Governor limits apply — fully
Flows run under the same transaction limits as Apex: 100 SOQL queries, 150 DML statements, CPU time, the lot — the same ceilings detailed in the governor limits guide. The flow-specific traps:
- Get Records inside a Loop = SOQL inside a for loop. With 200 triggering records it’s an instant limit violation. Query once before the loop; filter with Collection Filter.
- Create/Update inside a Loop = DML inside a loop. Assign to a collection variable in the loop; do one Create/Update after it.
- One interview per record, shared limits per batch — record-triggered flows process a 200-record DML batch as 200 interviews sharing one transaction’s limits. Per-record inefficiency multiplies by 200.
A fault path cannot save you from a limit exception — limits kill the transaction outright, fault paths included. Limit-safe design is prevention-only.
Monitoring — the part everyone skips
Three settings turn flow failures from invisible to operational:
- Setup → Process Automation Settings → Send Process or Flow Error Email → Apex exception email recipients. The default — emailing whoever last modified the flow — is how errors disappear when people change roles.

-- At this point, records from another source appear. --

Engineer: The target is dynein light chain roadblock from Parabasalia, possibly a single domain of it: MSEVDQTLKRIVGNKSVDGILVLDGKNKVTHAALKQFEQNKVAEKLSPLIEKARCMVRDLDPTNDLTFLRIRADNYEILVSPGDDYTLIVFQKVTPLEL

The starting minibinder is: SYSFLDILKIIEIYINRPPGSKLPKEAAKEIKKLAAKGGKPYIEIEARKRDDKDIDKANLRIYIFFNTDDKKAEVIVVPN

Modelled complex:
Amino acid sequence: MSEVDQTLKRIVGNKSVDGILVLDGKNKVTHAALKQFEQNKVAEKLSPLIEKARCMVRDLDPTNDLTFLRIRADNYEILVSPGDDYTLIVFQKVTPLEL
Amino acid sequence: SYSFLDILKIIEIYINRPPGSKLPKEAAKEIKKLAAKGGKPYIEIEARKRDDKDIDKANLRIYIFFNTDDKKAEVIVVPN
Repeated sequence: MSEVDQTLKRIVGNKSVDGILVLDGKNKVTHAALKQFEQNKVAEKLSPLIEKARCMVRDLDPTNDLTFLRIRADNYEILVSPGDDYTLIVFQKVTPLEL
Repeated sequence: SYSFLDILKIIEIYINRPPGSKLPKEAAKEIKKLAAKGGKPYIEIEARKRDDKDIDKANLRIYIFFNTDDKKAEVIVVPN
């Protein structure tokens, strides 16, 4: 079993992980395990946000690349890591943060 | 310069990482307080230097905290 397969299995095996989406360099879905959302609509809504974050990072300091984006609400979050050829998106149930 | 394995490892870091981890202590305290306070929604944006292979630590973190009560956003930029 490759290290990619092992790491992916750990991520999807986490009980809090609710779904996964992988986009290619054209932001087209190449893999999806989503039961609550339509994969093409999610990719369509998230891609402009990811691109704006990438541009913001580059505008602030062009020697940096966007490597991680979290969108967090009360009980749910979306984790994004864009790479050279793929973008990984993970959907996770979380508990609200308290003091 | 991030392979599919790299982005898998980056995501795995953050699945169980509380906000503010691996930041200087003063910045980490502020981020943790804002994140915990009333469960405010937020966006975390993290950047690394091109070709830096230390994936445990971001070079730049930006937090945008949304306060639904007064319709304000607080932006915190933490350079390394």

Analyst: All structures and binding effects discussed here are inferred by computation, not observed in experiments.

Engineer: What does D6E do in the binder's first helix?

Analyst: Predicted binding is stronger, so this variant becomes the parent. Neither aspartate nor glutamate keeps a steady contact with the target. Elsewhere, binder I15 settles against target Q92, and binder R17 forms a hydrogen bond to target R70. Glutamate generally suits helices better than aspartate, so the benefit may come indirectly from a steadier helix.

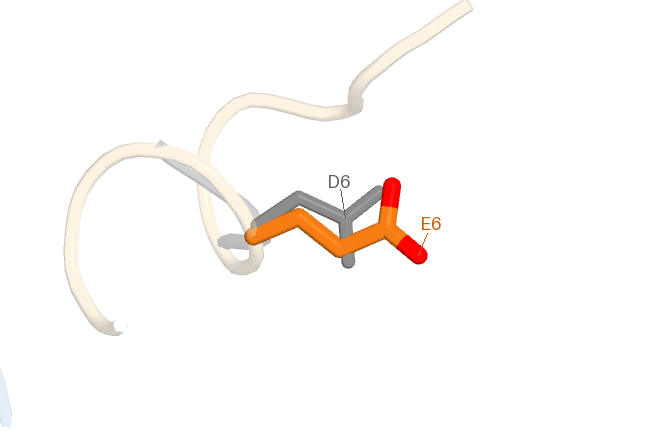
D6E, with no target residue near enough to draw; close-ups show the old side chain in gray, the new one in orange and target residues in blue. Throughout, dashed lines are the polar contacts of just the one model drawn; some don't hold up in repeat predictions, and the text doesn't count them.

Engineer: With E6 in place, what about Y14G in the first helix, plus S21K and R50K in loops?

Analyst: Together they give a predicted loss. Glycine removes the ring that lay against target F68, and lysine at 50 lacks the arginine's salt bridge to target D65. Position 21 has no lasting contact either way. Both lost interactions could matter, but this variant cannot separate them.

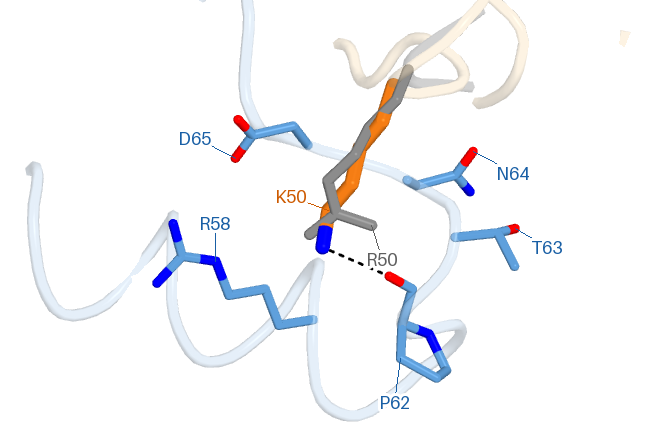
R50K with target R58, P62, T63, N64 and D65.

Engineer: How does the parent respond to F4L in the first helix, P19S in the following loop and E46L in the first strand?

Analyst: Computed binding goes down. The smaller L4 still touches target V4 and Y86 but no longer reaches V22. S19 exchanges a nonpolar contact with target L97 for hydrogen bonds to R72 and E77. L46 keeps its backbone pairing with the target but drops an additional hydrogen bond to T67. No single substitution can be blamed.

- Setup → Paused and Failed Flow Interviews — review weekly; failed resumable interviews sitting here are silent data loss in progress.
- A report on
Flow_Error_Log__c— once fault paths log consistently, error volume per flow becomes a dashboard metric, and a spike becomes a page instead of a surprise.
The pattern across all of it: flow errors are only as visible as you design them to be. Fault paths, Custom Error, rollback and retry are the vocabulary — the discipline is refusing to ship an element that can fail without deciding, explicitly, what happens when it does.